Jingru (Laura) Liu v Peter Gerald Fitz-Gibbon & Sunny Chell Park[2022] QCAT 252

QUEENSLAND CIVIL AND ADMINISTRATIVE TRIBUNAL

CITATION:

Jingru (Laura) Liu v Peter Gerald Fitz-Gibbon & Sunny Chell Park [2022] QCAT 252

PARTIES:

JINGRU (LAURA) LIU

(applicant)

v

PETER GERALD FITZ-GIBBON & SUNNY CHELL PARK

(respondent)

APPLICATION NO/S:

ADL031-20

MATTER TYPE:

Anti-Discrimination matters

DELIVERED ON:

19 June 2022

HEARING DATE:

17 March 2022

HEARD AT:

Cairns

DECISION OF:

Member Pearce

ORDERS:

  1. 1.The applicant’s application is dismissed.
  2. 2.The parties bear their own costs.

CATCHWORDS:

RACIAL VILIFICATION – whether signs erected with racial connotation amounts to public act – whether signs erected with racial connotations are capable of being vilification if not communicated to the public.

Anti-Discrimination Act 1991 (Qld) s 4A, s 124A(1)

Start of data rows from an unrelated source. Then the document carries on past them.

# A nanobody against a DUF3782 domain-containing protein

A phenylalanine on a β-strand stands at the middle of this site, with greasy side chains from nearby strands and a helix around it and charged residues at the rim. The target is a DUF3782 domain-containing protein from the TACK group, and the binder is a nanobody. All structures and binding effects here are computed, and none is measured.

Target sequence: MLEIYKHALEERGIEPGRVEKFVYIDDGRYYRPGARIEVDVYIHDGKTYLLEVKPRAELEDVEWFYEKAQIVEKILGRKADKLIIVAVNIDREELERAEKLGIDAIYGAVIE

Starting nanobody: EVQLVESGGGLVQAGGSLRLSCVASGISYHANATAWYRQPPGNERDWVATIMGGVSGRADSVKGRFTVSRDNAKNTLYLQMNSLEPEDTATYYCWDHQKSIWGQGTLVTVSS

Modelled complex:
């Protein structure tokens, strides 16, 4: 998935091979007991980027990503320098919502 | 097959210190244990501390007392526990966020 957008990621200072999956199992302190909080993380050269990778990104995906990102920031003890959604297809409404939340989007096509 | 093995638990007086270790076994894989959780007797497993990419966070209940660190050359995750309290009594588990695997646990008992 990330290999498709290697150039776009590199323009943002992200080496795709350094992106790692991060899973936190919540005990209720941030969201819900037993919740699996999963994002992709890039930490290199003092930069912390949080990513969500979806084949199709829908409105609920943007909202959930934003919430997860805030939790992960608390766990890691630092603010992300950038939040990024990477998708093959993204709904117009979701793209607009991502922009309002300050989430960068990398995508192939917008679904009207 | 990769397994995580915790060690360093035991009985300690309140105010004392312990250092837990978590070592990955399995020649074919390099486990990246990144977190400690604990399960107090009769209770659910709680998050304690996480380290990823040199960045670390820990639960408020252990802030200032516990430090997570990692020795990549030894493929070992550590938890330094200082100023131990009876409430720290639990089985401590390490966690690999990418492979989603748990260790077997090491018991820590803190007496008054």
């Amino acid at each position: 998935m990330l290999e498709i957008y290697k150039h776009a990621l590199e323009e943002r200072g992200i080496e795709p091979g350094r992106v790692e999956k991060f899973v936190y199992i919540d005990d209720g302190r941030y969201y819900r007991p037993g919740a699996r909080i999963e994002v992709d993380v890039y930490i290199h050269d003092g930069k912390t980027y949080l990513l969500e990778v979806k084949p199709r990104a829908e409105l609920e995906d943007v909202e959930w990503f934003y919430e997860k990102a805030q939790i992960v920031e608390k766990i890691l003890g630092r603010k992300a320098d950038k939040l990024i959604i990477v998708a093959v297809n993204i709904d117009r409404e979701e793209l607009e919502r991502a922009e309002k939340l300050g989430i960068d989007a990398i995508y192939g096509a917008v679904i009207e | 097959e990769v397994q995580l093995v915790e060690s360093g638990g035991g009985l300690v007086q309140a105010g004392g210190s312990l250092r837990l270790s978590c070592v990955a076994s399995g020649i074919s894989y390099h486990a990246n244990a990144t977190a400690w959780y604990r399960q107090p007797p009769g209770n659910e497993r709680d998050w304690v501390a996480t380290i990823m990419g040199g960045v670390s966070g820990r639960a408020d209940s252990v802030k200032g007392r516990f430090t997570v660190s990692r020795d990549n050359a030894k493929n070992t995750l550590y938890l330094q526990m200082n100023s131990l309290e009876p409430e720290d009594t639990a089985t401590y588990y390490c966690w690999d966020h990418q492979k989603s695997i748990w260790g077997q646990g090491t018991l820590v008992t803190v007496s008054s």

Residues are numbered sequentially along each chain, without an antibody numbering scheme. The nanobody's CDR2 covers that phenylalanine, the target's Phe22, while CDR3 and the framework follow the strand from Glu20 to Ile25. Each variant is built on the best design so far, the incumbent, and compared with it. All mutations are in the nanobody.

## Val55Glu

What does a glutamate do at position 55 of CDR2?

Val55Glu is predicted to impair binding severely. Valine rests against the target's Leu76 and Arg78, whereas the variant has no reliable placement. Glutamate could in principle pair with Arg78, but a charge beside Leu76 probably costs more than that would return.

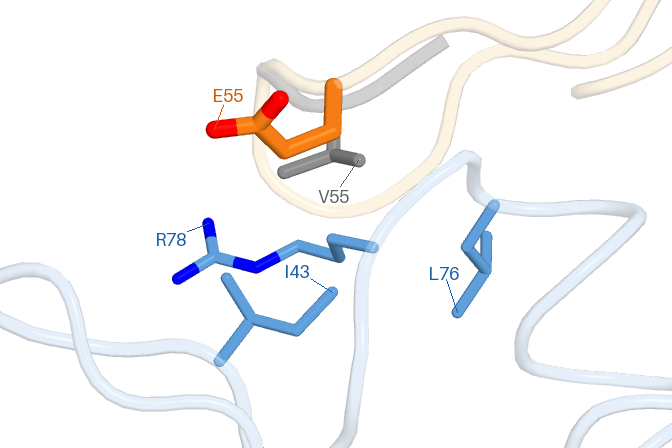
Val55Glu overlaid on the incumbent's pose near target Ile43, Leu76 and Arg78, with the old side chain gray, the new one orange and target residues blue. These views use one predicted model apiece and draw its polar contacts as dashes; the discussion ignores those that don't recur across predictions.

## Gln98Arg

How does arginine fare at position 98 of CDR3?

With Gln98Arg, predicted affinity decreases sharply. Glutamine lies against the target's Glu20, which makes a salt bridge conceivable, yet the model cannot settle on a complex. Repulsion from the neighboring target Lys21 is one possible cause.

Queensland Civil and Administrative Tribunal Act 2009 (Qld) s 100

PR v Metro Coach (Aust) Pty Ltd and Ors [2011] QCAT 421 at par [39].

APPEARANCES &

REPRESENTATION:

 

Applicant:

Self-Represented

Respondent:

Self-Represented

REASONS FOR DECISION

THE PARTIES

The Applicant

  1. [1]
    The Applicant, Ms Liu has made a complaint of racial vilification against her neighbours Mr Fitz-Gibbon and Mr Park. The respondents have also made a complaint regarding sexual vilification against Ms Liu. This has been dealt with in a separate decision. Both matters were heard together over a 2-day hearing in Cairns on the 17th and 18th of March 2022.
  2. [2]
    From the outset it should be noted that these complaints are merely 2 in a long history of disputes and actions between the parties involved. There appears to be a long history of ongoing disputes between the parties ranging from fencing disputes, noise complaints, reports to council for contraventions of council by-laws and even assault. Police have also been involved and there appears to be peace and good behaviour orders in place against each other.
  3. [3]
    The Applicant is a resident of Australia of Chinese descent. The Applicant provided information to the Tribunal that she had sub-divided her land and sold one of the housing blocks to the respondents who subsequently constructed a home, which is how they came to be neighbours.

The Respondents

  1. [4]
    Mr Fitz-Gibbon and Mr Park purchased land from the Applicant and contrasted their home. It appears relations between the parties were amicable until a dispute arose over a dividing fence. Although there are various versions of when the disputes arose. Since that period of time there have been a great number of ongoing disputes with behaviour appearing to escalate.

BACKGROUND

  1. [5]
    On 11 March 2020 the Applicant made a complaint to the Queensland Human Rights Commission (QHRC) for racial vilification under section 124A of the Anti-Discrimination Act 1991 (Qld).
  2. [6]
    On 4 February 2020 at the first mention of the Coronavirus outbreak the Applicant was in China visiting family. The applicant stated she was in voluntary quarantine on the Chinese mainland and concerned regard the outbreak of Coronavirus. The applicant received an email from the respondent Mr Fitz-Gibbon with the subject matter “Quarantine”. The relevant part if the email reads:

“Comerad Laura and Robert

Just to remind you of your quarantine obligations.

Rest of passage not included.